## [Task item]
Below this line are records; transcribe exactly the lines between the one holding "## Helix 2 and the loop before it" and the one holding "Computed binding with", inclusive, and omit the pictures.

## [Dataset entries]
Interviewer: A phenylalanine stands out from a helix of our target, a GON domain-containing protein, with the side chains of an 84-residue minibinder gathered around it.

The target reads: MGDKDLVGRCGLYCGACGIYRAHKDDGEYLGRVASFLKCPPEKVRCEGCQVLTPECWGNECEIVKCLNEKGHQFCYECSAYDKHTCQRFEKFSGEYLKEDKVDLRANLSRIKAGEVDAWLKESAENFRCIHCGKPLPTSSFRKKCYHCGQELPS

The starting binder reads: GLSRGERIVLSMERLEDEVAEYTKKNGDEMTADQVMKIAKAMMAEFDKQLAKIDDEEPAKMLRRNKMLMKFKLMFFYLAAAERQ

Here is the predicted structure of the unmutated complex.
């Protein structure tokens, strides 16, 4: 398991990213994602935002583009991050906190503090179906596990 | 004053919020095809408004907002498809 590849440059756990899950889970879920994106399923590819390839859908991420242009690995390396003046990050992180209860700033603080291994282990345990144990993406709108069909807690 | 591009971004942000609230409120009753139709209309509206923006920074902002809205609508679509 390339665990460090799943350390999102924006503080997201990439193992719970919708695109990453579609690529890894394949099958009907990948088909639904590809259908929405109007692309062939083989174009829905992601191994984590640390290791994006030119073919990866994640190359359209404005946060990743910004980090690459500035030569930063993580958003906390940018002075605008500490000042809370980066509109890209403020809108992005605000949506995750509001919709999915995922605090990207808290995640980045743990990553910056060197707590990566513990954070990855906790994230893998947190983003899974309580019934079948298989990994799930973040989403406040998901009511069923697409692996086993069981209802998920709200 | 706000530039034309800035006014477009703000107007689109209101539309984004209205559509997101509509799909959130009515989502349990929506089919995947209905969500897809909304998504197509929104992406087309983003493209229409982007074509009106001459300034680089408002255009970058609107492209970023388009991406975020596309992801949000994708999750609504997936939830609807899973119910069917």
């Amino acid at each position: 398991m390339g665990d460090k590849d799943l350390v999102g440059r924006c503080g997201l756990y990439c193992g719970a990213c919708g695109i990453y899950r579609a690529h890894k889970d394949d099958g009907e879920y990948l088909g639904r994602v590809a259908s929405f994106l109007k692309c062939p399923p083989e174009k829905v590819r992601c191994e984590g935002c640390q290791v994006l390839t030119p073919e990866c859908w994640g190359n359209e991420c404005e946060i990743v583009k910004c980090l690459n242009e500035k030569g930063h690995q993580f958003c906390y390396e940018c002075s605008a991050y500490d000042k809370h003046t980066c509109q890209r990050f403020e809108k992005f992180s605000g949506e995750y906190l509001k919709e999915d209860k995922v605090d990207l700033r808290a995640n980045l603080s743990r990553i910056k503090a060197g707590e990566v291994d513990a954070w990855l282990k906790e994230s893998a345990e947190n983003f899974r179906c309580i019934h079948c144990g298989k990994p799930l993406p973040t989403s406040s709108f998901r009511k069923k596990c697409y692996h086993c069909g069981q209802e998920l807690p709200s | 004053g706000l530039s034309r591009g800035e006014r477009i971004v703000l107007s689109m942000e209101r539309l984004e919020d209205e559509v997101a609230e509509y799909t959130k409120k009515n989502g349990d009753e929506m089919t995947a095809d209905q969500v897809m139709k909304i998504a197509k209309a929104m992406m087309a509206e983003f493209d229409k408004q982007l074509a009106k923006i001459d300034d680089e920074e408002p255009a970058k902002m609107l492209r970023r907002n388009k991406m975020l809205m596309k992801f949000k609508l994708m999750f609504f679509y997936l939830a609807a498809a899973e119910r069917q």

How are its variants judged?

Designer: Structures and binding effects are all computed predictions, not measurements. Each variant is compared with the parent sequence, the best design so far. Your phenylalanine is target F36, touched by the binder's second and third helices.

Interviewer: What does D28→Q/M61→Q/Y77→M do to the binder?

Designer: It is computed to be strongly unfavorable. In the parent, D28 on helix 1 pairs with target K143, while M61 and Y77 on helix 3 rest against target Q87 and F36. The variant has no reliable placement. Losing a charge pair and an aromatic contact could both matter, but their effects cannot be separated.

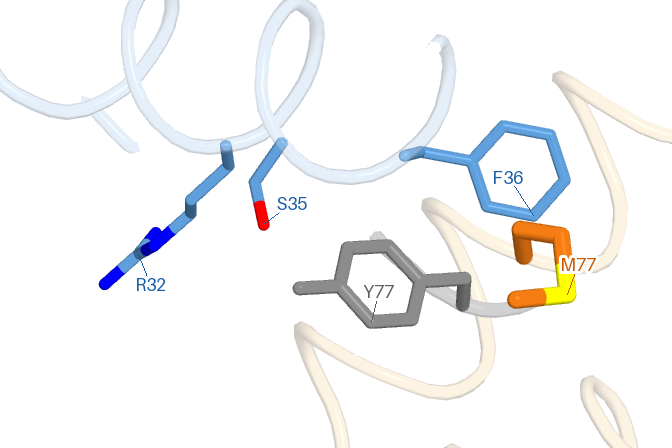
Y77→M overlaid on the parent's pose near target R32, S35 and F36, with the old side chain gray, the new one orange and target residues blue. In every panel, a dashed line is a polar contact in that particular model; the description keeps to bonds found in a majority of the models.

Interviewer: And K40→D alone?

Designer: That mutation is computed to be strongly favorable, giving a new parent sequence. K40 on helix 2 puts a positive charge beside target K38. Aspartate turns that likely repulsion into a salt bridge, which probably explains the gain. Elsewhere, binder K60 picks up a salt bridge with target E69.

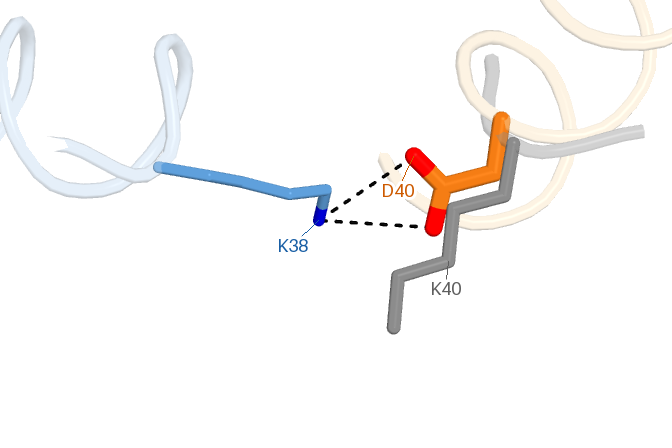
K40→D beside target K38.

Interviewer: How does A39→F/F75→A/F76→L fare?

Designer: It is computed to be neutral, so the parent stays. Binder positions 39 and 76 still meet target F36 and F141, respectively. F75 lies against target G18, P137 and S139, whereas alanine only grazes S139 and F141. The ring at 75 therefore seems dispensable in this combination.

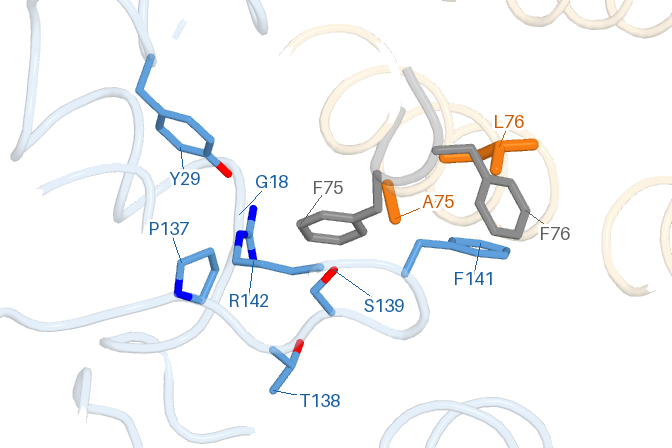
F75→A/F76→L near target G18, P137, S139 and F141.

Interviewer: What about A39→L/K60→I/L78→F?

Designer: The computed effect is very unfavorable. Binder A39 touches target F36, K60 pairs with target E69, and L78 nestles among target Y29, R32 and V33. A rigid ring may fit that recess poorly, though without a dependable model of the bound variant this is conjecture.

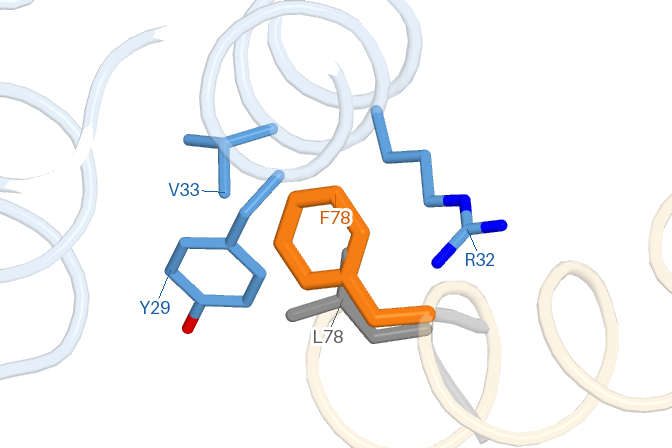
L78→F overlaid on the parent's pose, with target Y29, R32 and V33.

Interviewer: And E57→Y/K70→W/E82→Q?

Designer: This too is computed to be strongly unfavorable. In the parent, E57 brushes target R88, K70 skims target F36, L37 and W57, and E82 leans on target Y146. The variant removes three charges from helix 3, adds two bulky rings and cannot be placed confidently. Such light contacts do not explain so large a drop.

* * *

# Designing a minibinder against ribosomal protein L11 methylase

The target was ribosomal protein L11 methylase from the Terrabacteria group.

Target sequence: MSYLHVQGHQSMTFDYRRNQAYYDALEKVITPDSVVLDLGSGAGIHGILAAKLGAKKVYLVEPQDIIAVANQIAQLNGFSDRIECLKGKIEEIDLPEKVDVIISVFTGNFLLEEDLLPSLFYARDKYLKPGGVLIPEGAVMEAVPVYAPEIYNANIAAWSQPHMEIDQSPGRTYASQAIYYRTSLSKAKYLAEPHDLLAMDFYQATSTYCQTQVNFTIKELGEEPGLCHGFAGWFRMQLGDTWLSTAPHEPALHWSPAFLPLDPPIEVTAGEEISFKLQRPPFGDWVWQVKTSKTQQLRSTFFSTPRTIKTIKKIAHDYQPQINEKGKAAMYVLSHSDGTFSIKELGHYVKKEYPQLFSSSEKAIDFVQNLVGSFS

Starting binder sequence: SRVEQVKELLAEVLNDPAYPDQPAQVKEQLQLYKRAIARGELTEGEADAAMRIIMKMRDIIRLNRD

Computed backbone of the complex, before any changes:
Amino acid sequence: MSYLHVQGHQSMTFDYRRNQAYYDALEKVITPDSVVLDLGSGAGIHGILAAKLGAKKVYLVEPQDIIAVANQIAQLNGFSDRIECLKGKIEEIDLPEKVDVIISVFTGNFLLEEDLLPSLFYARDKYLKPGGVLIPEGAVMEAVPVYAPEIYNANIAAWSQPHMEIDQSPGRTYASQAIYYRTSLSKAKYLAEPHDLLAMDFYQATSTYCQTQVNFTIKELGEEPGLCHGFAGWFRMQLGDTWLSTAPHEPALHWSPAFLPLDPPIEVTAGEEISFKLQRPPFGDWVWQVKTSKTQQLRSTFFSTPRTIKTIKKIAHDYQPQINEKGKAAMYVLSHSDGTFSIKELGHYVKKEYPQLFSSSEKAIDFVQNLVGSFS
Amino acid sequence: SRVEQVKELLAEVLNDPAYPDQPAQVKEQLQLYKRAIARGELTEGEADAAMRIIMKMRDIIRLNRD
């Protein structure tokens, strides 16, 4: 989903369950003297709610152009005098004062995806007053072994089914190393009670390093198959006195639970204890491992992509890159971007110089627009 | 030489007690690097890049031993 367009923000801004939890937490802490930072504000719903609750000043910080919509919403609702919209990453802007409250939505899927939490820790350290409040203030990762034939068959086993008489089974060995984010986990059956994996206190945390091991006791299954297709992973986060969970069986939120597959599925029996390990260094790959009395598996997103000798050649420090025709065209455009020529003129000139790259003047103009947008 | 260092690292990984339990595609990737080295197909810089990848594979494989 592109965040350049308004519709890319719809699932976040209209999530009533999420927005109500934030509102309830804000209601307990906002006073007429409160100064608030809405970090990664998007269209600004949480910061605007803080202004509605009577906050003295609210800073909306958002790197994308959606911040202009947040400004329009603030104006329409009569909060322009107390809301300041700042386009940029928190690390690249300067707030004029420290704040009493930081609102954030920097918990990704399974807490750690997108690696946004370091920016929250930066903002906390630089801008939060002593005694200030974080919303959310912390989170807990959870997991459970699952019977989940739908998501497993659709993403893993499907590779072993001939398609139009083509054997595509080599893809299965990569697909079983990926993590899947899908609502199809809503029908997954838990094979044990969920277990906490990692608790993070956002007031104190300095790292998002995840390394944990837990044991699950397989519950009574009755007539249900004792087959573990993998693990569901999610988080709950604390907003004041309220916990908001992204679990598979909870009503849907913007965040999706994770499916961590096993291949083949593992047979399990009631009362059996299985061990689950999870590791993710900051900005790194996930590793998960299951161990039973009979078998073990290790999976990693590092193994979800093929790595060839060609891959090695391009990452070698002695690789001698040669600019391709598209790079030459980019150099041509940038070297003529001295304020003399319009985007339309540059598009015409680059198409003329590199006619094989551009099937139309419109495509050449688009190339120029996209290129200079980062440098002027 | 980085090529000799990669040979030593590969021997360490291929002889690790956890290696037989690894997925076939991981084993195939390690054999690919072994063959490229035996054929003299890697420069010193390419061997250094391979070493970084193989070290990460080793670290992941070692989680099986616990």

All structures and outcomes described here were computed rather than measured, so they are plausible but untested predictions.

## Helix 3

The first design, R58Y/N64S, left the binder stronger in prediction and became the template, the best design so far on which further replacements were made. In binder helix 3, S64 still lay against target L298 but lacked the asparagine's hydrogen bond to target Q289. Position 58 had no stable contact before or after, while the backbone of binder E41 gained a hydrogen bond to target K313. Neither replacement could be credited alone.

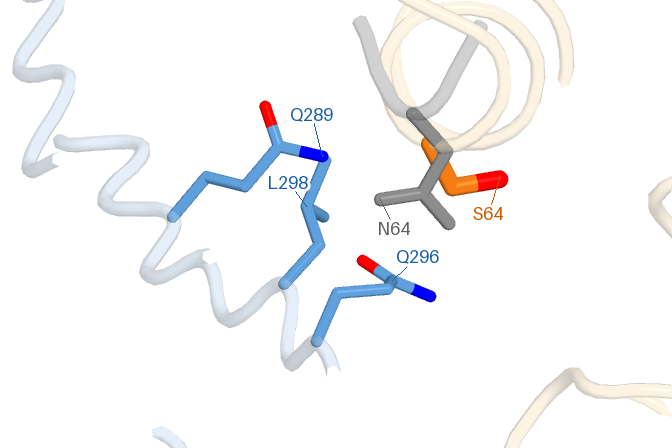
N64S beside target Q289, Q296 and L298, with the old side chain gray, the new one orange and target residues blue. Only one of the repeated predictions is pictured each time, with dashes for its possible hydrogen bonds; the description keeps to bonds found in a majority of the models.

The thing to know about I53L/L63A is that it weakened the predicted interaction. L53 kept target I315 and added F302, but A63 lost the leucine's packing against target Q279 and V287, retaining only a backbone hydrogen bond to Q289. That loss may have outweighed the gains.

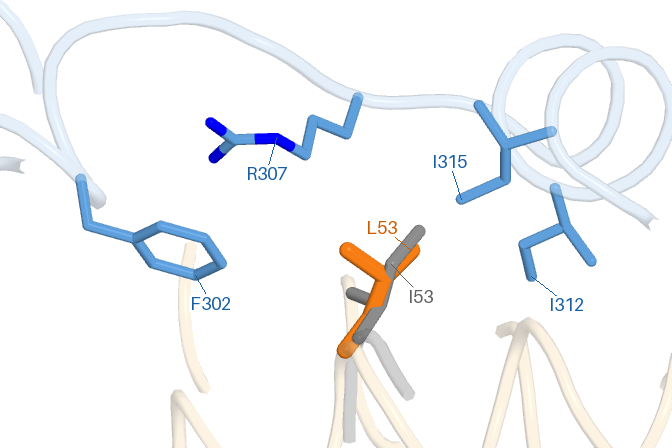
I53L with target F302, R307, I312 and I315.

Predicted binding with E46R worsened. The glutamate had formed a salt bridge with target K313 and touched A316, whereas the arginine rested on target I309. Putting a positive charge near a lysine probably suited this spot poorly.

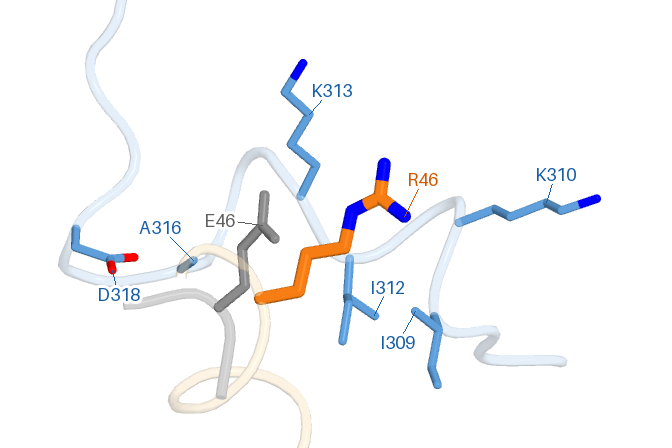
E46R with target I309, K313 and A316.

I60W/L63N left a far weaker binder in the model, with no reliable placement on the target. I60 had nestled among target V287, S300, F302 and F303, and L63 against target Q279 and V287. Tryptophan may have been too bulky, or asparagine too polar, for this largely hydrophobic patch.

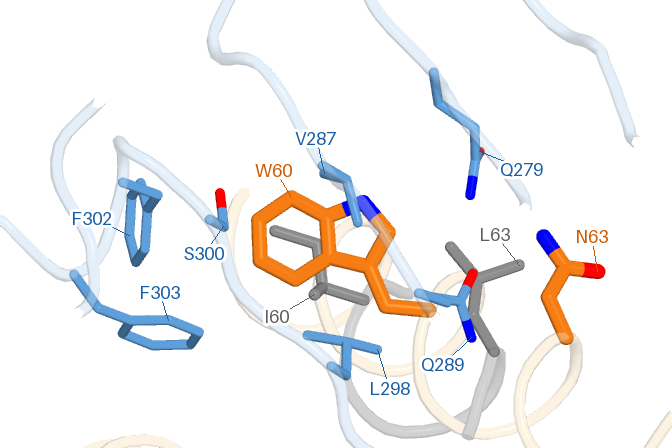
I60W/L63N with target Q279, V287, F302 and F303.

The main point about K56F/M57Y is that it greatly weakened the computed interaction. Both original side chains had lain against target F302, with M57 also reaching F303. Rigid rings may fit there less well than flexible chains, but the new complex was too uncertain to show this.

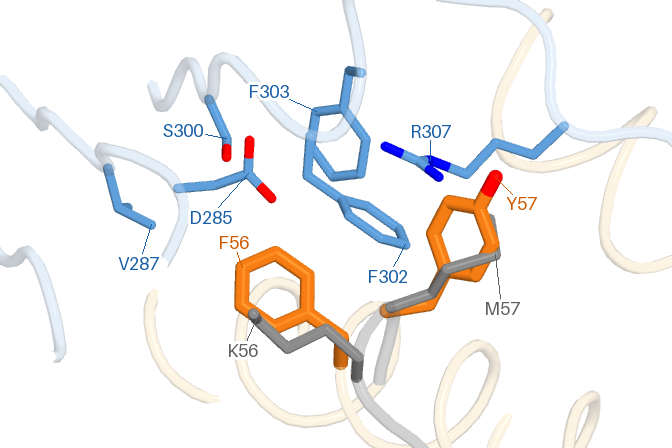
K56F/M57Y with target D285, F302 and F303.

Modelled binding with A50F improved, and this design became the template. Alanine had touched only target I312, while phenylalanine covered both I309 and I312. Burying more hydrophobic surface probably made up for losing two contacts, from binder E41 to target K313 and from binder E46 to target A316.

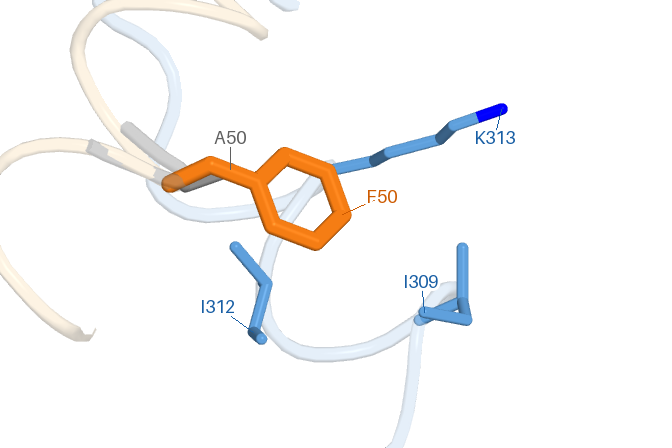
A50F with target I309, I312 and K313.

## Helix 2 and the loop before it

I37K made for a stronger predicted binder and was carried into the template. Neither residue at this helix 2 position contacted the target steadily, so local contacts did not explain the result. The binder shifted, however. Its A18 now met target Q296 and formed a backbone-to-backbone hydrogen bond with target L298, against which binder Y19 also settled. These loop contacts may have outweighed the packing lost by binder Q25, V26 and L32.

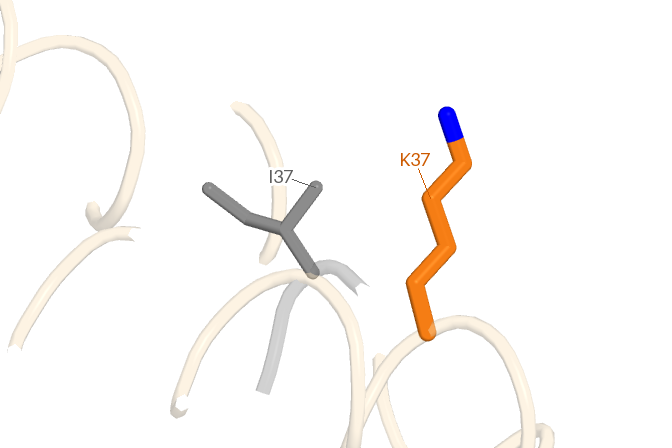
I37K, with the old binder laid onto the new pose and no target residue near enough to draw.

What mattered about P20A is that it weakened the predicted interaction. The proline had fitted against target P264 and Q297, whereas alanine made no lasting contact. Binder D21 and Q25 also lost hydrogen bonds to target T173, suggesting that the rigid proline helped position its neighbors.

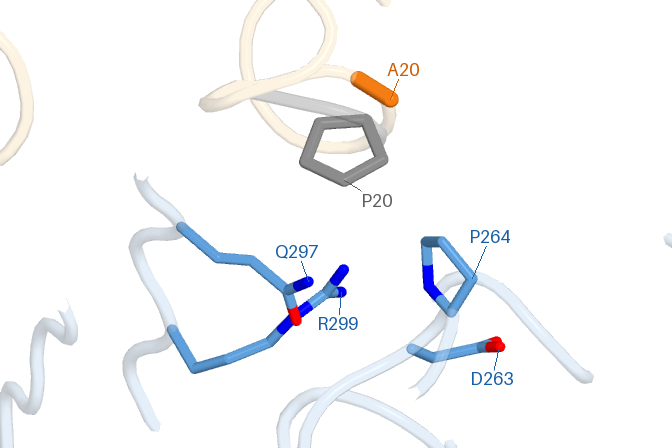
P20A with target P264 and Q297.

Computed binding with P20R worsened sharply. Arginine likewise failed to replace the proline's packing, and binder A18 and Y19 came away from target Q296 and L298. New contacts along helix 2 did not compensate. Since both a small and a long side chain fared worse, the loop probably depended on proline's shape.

## [Written solution]
## Helix 2 and the loop before it

I37K made for a stronger predicted binder and was carried into the template. Neither residue at this helix 2 position contacted the target steadily, so local contacts did not explain the result. The binder shifted, however. Its A18 now met target Q296 and formed a backbone-to-backbone hydrogen bond with target L298, against which binder Y19 also settled. These loop contacts may have outweighed the packing lost by binder Q25, V26 and L32.

I37K, with the old binder laid onto the new pose and no target residue near enough to draw.

What mattered about P20A is that it weakened the predicted interaction. The proline had fitted against target P264 and Q297, whereas alanine made no lasting contact. Binder D21 and Q25 also lost hydrogen bonds to target T173, suggesting that the rigid proline helped position its neighbors.

P20A with target P264 and Q297.

Computed binding with P20R worsened sharply. Arginine likewise failed to replace the proline's packing, and binder A18 and Y19 came away from target Q296 and L298. New contacts along helix 2 did not compensate. Since both a small and a long side chain fared worse, the loop probably depended on proline's shape.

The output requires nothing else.